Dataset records
::::

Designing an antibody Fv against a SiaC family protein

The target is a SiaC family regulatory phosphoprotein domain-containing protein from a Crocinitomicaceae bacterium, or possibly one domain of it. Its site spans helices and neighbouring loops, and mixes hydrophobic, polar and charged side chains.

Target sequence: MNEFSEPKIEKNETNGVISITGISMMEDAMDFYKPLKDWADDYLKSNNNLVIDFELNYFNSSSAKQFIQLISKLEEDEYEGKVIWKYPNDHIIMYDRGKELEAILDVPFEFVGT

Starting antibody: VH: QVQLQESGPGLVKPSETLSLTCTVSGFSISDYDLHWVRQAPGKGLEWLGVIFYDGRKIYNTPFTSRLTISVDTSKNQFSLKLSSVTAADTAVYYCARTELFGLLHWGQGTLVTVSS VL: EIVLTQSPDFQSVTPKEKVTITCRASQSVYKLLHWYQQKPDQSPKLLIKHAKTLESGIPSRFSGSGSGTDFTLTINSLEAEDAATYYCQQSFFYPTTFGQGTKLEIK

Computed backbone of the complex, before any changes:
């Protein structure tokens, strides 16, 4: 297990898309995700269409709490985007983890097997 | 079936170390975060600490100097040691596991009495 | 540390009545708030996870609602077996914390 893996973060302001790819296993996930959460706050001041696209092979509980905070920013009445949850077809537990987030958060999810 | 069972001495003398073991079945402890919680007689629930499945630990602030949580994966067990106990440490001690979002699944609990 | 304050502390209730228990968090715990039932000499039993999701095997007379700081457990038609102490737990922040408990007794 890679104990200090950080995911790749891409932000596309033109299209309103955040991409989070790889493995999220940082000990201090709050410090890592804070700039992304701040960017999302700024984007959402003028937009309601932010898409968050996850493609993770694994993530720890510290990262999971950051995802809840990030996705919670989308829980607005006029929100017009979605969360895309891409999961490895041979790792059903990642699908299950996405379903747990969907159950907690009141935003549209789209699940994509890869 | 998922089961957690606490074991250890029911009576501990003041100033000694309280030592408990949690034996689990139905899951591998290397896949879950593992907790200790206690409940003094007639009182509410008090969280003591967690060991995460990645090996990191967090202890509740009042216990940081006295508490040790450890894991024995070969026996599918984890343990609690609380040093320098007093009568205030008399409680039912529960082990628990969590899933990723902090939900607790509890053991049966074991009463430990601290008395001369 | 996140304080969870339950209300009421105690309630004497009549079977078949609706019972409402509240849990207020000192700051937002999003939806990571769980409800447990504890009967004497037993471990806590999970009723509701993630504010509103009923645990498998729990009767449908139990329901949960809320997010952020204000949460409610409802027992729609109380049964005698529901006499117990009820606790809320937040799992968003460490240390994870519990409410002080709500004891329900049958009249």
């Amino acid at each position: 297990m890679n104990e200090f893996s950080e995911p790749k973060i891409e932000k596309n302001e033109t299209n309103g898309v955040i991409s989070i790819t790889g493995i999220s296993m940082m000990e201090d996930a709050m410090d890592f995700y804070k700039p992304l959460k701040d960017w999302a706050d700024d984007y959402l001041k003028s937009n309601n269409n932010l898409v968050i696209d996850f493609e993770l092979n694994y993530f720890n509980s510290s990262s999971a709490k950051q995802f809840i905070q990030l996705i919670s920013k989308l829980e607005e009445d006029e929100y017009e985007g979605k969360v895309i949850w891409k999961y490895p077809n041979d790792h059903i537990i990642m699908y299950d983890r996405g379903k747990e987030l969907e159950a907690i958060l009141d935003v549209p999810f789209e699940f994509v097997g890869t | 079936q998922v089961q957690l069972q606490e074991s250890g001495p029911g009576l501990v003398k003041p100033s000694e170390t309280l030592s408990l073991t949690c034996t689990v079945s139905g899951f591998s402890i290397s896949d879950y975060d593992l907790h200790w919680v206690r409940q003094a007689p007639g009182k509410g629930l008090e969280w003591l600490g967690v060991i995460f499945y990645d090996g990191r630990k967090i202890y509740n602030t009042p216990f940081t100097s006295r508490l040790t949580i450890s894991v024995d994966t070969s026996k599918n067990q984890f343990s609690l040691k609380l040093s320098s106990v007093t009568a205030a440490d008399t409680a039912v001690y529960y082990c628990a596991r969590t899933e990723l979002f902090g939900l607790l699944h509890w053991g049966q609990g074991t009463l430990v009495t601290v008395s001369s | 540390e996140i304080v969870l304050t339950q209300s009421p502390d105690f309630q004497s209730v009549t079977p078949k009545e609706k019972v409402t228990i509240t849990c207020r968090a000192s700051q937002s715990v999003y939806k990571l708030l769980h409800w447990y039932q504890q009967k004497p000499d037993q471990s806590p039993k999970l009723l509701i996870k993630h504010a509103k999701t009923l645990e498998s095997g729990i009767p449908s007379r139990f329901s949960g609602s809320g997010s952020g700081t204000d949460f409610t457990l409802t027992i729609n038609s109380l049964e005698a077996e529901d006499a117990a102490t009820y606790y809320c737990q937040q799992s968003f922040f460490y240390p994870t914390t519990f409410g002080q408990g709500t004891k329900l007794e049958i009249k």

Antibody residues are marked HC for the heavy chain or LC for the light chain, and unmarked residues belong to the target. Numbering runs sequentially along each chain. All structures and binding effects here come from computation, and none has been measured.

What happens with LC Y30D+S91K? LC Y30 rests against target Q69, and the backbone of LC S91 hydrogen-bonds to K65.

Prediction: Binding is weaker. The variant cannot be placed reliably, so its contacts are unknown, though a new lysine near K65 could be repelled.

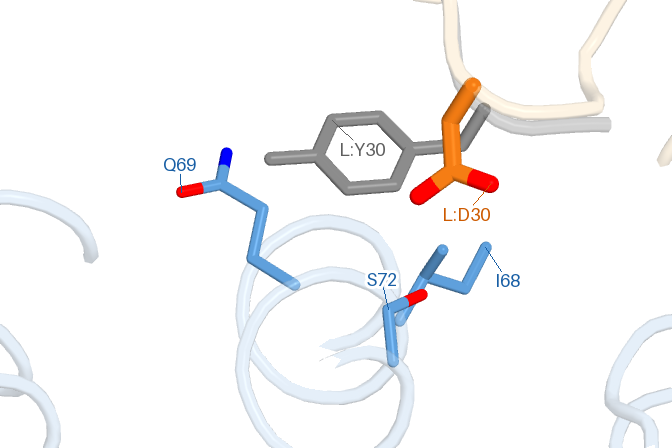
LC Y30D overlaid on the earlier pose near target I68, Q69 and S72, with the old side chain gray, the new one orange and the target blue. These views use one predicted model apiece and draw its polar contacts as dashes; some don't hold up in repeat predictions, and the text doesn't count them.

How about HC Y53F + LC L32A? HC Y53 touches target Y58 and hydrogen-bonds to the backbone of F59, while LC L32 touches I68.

::::

• _WHAT TO DO_: Retype exactly the lines from the first line of the records above through the line containing "Computed backbone of", both included, and nothing else.

• _ANSWER SPACE_:
Designing an antibody Fv against a SiaC family protein

The target is a SiaC family regulatory phosphoprotein domain-containing protein from a Crocinitomicaceae bacterium, or possibly one domain of it. Its site spans helices and neighbouring loops, and mixes hydrophobic, polar and charged side chains.

Target sequence: MNEFSEPKIEKNETNGVISITGISMMEDAMDFYKPLKDWADDYLKSNNNLVIDFELNYFNSSSAKQFIQLISKLEEDEYEGKVIWKYPNDHIIMYDRGKELEAILDVPFEFVGT

Starting antibody: VH: QVQLQESGPGLVKPSETLSLTCTVSGFSISDYDLHWVRQAPGKGLEWLGVIFYDGRKIYNTPFTSRLTISVDTSKNQFSLKLSSVTAADTAVYYCARTELFGLLHWGQGTLVTVSS VL: EIVLTQSPDFQSVTPKEKVTITCRASQSVYKLLHWYQQKPDQSPKLLIKHAKTLESGIPSRFSGSGSGTDFTLTINSLEAEDAATYYCQQSFFYPTTFGQGTKLEIK

Computed backbone of the complex, before any changes:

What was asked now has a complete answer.